Home>>read Identity Crisis free online

Identity Crisis(55)

By:Grace Marshall


‘Marianne, stop it. Shshsh! Sweetheart, you’ll wake up Keni. Now hush! We can deal with this. Downstairs.’

‘Deal with it? Like we always do, Aaron? Hmm? You’ll say you’re sorry and I’ll believe you and forgive you until the next one of your little whores comes along?’

‘Shshsh! Marianne, shush now, shush.’ Her father’s voice had been so even, so calm, as though he had been the reasonable one, as though he was calming an angry child or soothing away a nightmare. Her mother’s voice was only slightly less than hysterical and, for a split second, Kendra was frightened for her, frightened that something serious had happened, that her mother was sick or injured. She had slipped from her bed and peeked around the edge of her door. She could hear her mother’s muffled sobs. She could just make out her back, wrapped in the lilac chenille bathrobe her father had gotten her for Christmas. Her father was still dressed in his suit. He still looked immaculate, like he always did. And so handsome. She remembered how handsome her father looked, how powerful. She remembered because that was the night she stopped thinking of him as handsome. On the floor in shattered bits, Kendra could see the Tiffany lamp that had always sat on the hall table.

‘Please, Marianne, sweetheart, I know you’re angry, and rightly so, but let’s discuss this downstairs. Let’s not do this here.’ Even as he spoke, he slid a powerful arm around her mother’s shoulders and guided her down the staircase. And Kendra knew then that he had won, no matter what her mother said from that point on.

Quietly, on tiptoe, Kendra had eased herself outside her room and into the hall, careful to avoid the shards of glass on the carpet. They were so caught up in their discussion they hadn’t even thought she might eavesdrop. She’s followed silently down the stairs, holding her breath, listening, not wanting to hear and yet not able to turn and run back to the safety of her room. What was the point? There was no unknowing what she now knew. From the foot of the stairs just around the corner, out of their line of sight, she listened, hands clenched in tight, painful fists at her side.

‘It was Sadie, wasn’t it?’ her mother was saying. ‘Sadie Myers. I know it was, I saw you with her, and people talk. God, Aaron, I’m not stupid. You used to try to hide it, so at least I wasn’t humiliated in front of all our friends, all our neighbors.’

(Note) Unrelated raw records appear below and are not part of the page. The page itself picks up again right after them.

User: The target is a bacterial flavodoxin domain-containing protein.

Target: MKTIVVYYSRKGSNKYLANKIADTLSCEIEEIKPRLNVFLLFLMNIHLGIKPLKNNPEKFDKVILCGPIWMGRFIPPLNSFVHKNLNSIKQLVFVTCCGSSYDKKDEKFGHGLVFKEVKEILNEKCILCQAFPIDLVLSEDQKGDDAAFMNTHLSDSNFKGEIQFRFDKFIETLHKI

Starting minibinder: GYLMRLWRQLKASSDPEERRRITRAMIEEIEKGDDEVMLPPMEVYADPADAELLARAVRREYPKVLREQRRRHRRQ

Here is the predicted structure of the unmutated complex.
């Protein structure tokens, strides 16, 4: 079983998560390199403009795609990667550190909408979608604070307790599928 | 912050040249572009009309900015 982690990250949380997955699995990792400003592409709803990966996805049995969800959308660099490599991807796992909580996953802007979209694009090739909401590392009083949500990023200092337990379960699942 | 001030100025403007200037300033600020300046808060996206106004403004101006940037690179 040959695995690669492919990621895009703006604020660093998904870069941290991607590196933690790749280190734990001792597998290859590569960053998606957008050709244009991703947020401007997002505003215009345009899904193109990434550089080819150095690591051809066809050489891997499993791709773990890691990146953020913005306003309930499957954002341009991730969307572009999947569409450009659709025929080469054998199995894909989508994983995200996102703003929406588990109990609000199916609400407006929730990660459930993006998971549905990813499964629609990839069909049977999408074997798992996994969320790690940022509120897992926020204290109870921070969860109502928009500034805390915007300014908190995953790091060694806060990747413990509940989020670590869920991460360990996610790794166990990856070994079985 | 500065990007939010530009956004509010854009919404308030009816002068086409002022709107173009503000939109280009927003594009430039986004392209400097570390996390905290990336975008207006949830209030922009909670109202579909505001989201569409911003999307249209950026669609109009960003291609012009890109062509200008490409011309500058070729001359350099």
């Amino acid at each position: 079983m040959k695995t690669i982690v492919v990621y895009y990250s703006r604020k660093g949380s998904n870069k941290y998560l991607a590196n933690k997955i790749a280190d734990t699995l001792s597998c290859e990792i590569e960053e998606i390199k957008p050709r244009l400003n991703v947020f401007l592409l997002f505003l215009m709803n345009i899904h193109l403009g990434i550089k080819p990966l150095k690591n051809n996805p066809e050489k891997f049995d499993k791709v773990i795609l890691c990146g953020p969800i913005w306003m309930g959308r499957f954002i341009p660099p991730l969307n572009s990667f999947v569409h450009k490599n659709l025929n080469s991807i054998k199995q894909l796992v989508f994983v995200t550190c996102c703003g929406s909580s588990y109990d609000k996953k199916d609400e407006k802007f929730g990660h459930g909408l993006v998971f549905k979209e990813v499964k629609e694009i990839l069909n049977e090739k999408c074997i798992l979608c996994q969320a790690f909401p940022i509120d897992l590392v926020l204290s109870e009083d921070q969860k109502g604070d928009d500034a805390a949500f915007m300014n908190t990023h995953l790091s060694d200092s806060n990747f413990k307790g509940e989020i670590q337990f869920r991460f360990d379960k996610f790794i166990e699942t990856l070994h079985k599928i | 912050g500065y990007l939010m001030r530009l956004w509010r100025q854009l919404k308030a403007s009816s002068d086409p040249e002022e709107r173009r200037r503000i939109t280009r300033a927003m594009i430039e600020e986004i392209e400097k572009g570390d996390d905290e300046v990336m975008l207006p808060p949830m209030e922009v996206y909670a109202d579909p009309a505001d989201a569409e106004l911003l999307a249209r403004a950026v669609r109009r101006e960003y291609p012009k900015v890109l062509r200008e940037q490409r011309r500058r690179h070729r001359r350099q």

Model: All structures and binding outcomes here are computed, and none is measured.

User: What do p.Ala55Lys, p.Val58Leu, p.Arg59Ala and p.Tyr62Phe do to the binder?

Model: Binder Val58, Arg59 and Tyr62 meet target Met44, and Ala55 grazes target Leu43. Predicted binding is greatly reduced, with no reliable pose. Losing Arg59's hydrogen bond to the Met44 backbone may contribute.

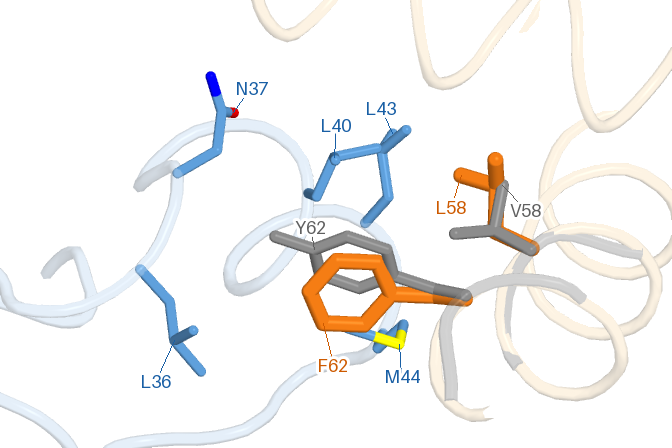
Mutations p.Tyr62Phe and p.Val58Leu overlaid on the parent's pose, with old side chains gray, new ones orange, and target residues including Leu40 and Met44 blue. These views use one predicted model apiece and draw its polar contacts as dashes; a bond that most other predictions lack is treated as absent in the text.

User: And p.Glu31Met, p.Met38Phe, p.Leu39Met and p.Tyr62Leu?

From around the corner in the stairwell, Kendra watched as her father stooped to kiss her mother. ‘I’m sorry darling. I’m so sorry. I’m not strong like you are. I’ll make it up to you. I promise. It won’t happen again.’

But it did. Of course it did.

‘Mom, why do you let him do it?’ she’d asked once when the bastard had actually had the balls to bring one of his bimbos home and pass her off as a colleague. ‘Why don’t you leave him? You’ve got a degree, you can find work. You don’t have to put up with it.’

Her mother had pulled her into her arms and offered the sad little smile she always did. ‘He’s a good provider, Keni, and he loves his family. He just needs a little extra, that’s all. More than I can give him. Someday when you get married and have children of your own, you’ll understand, sweetheart. It’s not always as simple as what you read about in those novels.’

Simple? It had never been simple. Kendra always knew that. Kendra always knew who had the power and who was willing to sacrifice what. It was like a game of advance and retreat. There was an endless stream of women, and Kendra and her mom got things – a new car, holidays in Spain, nice clothes, new furniture. There was never a lack of things. Ever. And Kendra knew, as well as her mother did, how to manipulate her father for a new outfit, a new computer, new boots. It was control. The only control she had, and she used it. Even when there was nothing she needed, even when she had her own money from her after-school jobs, she never, ever let him forget he owed her, he owed both of them.

As for her mother, well, Kendra was always apathetic toward people who didn’t stand up for themselves. Her mother was weak. Her mother was willing to settle. Kendra promised herself early on that she never would. Kendra promised herself she would always be the one in control. And she had always kept that promise until last year, until she’d been forced to sell the Ryder Agency and flee. Even as terrifying as the whole situation had been, it was still the loss of control that bothered her more than anything else. It was the memory of walking away when she didn’t want to, of being frightened, truly frightened for the first time ever, and not being brave enough to stand and fight, that tore at her. For a moment, for a dark, despairing moment, she had been her mother’s daughter, and it had been the worst moment of her life.